Autism spectrum disorder is a complex neurodevelopmental condition that is likely caused by both genetic and environmental factors. As the name suggests, it also represents a range of symptoms and behaviors, all of which makes teasing apart the genes involved quite challenging.

In a study published Jan. 23 in Cell, researchers led by Joseph Buxbaum, director of the Seaver Autism Center for Research and Treatment at Mount Sinai, took advantage of better genetic sequencing technologies and one of the largest databases of DNA samples from people with autism to identify 102 genes associated with autism, including 30 that had never before been connected with the condition. The study also distinguished the genes more closely associated with autism from those that might also contribute to other neurodevelopmental disorders including intellectual and motor disabilities.

“This is one of the most important, comprehensive studies on the genetics of autism to date,” says Dr. Geraldine Dawson, director of the Center for Autism and Brain Development at Duke University, who was not involved in the study. “The findings start to put into place a lot of pieces of the autism puzzle.”

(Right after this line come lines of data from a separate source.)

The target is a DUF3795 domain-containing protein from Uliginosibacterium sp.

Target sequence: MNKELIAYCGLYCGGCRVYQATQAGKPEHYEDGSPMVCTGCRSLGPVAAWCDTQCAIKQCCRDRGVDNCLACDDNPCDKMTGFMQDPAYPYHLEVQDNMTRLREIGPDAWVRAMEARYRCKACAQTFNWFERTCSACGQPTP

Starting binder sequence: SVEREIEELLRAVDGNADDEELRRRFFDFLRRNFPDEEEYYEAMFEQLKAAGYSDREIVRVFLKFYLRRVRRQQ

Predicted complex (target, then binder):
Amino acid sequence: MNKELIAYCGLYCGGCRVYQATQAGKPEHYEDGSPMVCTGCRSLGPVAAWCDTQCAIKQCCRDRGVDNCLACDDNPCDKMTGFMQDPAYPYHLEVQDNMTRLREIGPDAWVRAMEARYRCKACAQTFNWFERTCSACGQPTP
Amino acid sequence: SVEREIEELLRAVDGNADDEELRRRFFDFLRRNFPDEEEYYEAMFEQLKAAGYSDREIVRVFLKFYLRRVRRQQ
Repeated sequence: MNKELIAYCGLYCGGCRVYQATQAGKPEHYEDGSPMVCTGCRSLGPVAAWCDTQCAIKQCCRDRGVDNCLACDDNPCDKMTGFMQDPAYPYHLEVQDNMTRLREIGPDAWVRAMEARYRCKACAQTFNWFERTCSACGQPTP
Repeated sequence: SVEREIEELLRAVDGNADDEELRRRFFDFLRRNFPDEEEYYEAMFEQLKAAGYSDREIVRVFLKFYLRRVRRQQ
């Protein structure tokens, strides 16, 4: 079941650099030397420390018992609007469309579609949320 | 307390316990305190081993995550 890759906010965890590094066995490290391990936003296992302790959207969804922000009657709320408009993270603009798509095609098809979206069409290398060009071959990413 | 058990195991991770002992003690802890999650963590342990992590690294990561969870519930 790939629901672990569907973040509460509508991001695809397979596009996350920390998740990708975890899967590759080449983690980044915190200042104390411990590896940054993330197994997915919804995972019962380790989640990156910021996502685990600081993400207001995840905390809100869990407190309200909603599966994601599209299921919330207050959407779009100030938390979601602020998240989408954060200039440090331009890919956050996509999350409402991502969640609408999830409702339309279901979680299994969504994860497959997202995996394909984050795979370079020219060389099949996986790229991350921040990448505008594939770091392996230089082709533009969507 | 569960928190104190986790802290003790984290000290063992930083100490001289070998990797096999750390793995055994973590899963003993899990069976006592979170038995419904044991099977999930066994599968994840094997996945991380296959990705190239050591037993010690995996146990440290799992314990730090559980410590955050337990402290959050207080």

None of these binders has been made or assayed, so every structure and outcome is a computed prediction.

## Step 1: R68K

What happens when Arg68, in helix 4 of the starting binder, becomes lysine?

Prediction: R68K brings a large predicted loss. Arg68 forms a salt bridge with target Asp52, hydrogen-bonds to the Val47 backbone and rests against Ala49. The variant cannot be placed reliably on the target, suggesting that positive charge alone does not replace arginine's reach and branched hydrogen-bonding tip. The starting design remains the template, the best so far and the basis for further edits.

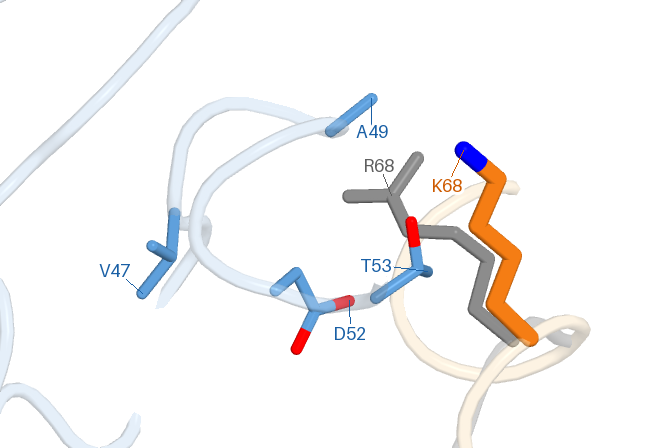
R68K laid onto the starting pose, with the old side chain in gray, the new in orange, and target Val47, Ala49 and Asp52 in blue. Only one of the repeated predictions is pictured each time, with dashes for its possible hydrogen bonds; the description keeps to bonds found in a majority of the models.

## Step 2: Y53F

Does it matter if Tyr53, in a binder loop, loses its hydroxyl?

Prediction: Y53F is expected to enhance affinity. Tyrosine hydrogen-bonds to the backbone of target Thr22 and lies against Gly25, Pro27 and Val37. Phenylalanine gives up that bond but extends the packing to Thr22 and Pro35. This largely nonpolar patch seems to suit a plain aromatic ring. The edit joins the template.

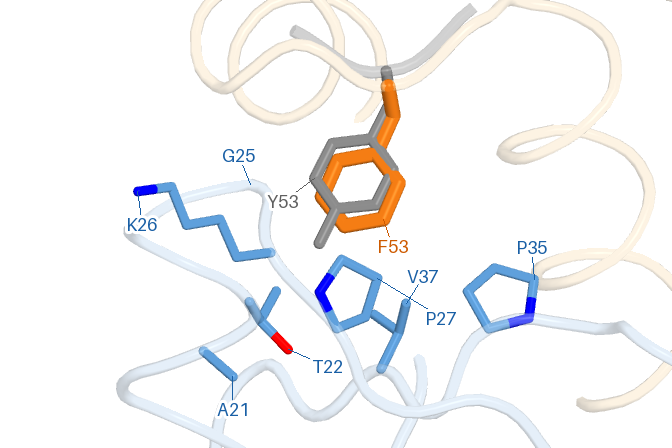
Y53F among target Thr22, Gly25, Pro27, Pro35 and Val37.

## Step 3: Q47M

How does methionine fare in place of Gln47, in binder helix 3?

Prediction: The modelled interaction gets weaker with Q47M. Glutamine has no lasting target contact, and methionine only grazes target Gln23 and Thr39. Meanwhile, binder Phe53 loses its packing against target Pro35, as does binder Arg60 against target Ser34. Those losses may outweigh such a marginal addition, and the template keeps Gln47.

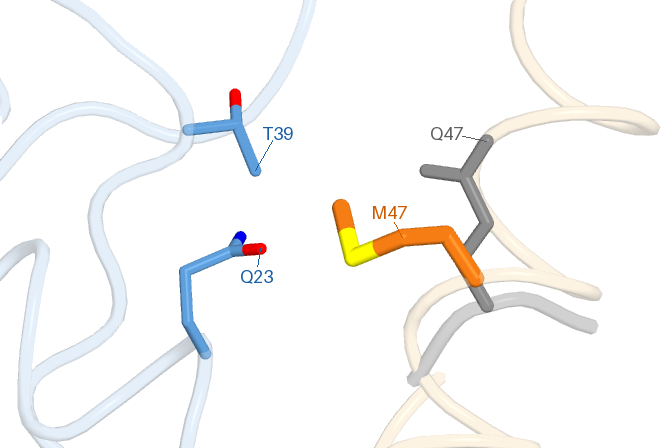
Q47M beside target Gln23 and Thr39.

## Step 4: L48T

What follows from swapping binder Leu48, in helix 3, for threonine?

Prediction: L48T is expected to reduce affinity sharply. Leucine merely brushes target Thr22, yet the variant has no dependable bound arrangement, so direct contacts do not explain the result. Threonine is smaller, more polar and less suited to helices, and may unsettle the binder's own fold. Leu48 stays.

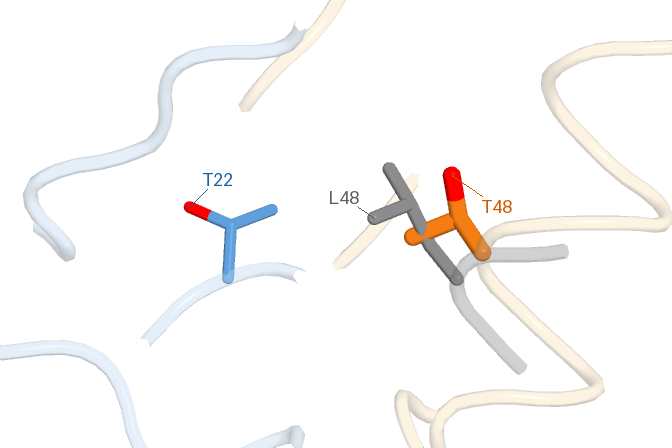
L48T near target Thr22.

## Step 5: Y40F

The team analyzed more than 35,000 samples, including nearly 12,000 from people with autism that were collected by the Autism Sequencing Consortium, an international consortium of scientists co-founded by Buxbaum that has shared samples and data since 2010. By comparing genetic sequences from people with autism to their siblings, and to people not affected by the condition, the researchers were able to isolate both inherited gene mutations, as well as spontaneous, or de novo, genetic alterations that can arise during development after egg and sperm are fertilized, that could contribute to the condition.

One group of mutations, which stop the gene from making whatever protein or other compound it is supposed to, are the easiest to find, says Buxbaum, because their effect tends to be more obvious.

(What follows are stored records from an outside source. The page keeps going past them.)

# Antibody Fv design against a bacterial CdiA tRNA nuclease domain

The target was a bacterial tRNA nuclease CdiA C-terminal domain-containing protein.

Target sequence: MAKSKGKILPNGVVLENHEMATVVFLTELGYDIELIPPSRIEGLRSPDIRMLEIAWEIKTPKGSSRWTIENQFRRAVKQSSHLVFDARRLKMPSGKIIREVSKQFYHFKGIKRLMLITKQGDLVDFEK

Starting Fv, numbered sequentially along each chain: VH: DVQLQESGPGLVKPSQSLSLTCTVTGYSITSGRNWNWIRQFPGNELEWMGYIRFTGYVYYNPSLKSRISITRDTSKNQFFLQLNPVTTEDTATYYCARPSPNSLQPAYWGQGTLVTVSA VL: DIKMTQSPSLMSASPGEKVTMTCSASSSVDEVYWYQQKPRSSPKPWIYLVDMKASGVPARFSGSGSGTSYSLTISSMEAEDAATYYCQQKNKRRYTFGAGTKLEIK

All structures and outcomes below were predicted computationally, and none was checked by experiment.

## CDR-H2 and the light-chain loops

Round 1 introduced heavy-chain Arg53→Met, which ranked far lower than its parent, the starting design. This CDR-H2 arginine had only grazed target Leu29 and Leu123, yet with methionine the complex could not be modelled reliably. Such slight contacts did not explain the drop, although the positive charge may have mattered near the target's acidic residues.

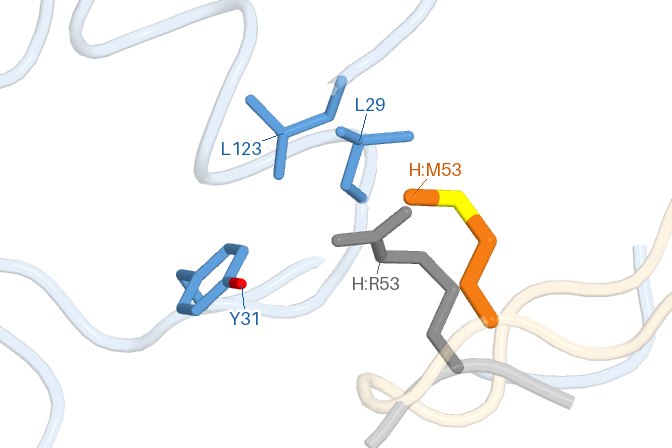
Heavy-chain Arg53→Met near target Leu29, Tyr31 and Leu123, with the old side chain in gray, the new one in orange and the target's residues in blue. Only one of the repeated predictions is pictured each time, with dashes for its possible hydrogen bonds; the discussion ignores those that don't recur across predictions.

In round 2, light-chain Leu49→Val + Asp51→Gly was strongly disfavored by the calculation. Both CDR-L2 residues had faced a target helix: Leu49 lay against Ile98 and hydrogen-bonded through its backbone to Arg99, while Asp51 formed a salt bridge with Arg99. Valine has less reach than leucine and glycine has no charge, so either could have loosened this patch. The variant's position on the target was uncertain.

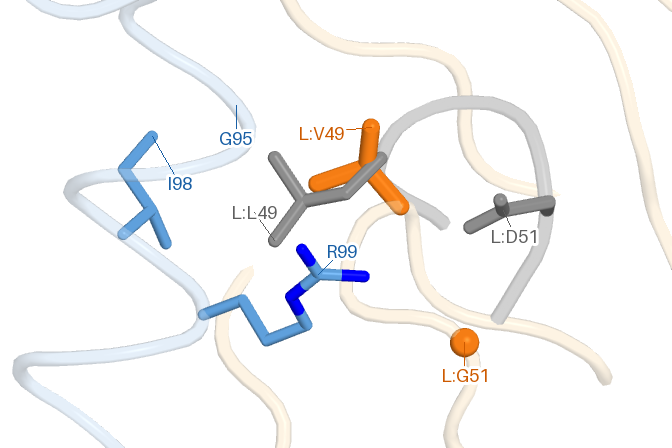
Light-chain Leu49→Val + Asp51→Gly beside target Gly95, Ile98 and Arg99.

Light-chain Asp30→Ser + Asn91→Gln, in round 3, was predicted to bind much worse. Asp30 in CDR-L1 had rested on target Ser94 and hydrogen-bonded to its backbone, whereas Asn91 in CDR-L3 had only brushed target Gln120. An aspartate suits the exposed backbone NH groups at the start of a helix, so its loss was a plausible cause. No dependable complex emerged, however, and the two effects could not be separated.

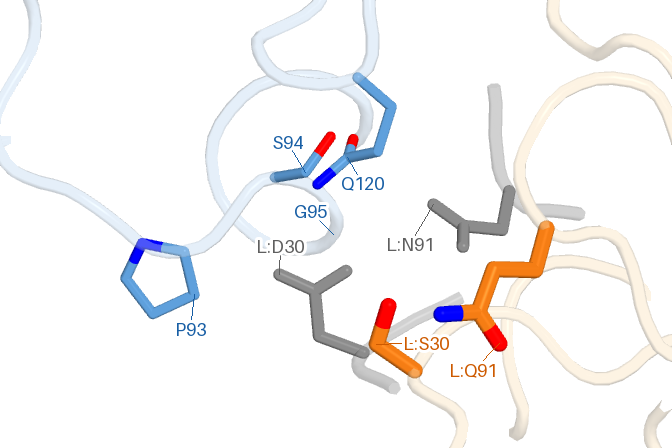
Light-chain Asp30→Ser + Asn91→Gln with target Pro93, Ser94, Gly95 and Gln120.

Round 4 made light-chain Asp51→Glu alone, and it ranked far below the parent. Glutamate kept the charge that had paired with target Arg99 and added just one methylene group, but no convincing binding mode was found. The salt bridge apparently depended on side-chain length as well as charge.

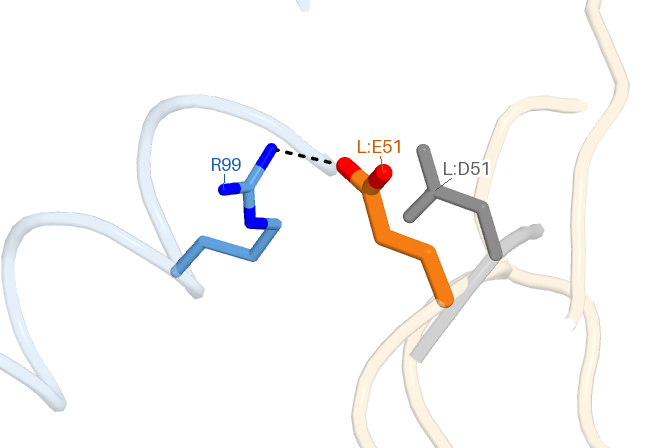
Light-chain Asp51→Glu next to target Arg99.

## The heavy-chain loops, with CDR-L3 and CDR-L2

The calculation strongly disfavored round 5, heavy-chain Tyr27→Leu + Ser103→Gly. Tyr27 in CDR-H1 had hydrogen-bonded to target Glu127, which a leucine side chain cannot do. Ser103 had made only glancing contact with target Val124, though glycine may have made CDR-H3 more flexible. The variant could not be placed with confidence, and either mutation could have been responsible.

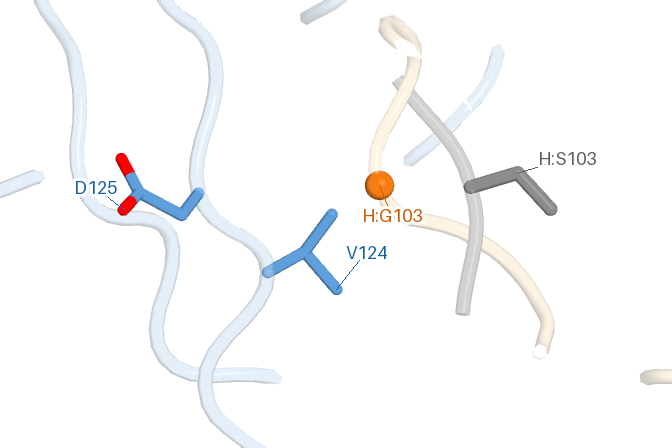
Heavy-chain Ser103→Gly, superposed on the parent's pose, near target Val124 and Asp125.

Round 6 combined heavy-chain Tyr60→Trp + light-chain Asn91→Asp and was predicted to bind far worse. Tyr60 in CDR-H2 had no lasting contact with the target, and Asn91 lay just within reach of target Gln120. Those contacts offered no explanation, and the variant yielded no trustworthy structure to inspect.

He and his team went beyond these low-hanging genetic targets and also generated statistical models that could find mutations that don’t shut down a gene’s function completely, but change it slightly. These mutations appear at slightly higher frequencies in the autism samples compared to controls, meaning they could have smaller, but still significant contributions to the autism. Knowing that, says Buxbaum, “now gives us insight into the molecular mechanisms of these genes,” which can in turn lead to new ways to treat and mitigate some of the more severe symptoms of autism.

The large number of samples in the study also allowed the researchers to isolate genes that are more intimately associated with autism alone from those that correspond to other conditions, like intellectual disability, language and motor delays that often occur with autism. “From a neurobiological perspective, it’s important to understand whether genes are involved in general cognition or social cognition, as is the case with autism,” Buxbaum says. “Now we have a handful of genes that we can say are really, really autism genes, and much less likely to be intellectual disability genes. That’s a profound neurobiological advance that could be a useful tool for future studies.”

Dawson agrees that the insight into how these altered genes might affect brain function is potentially useful for future autism research. The 102 genes identified seem to be involved broadly in controlling when and how actively genes are expressed, as well as how neurons in the brain communicate with each other. That’s in line with current theories about what contributes to autism; researchers believe an imbalance between brain chemicals that activate and inhibit neuronal signaling can lead to some of the symptoms of the condition.

Ultimately, the added genetic knowledge may lead to new treatments for more severe symptoms of autism. But given the range of genetic factors involved, these strategies may be more personalized than uniform. Dean Hartley, senior director of genomic discovery and translational science for the advocacy organization Autism Speaks, notes that just as there is a range of symptoms for autism, there should be a range of options for considering whether, and how, they should be addressed. “Autism is a spectrum,” he says. “There are a lot of different pathways, and multiple genes and multiple causes of autism. One person may need to be treated differently than another. And by identifying these different genes, we are getting closer to more personalized health care for individuals.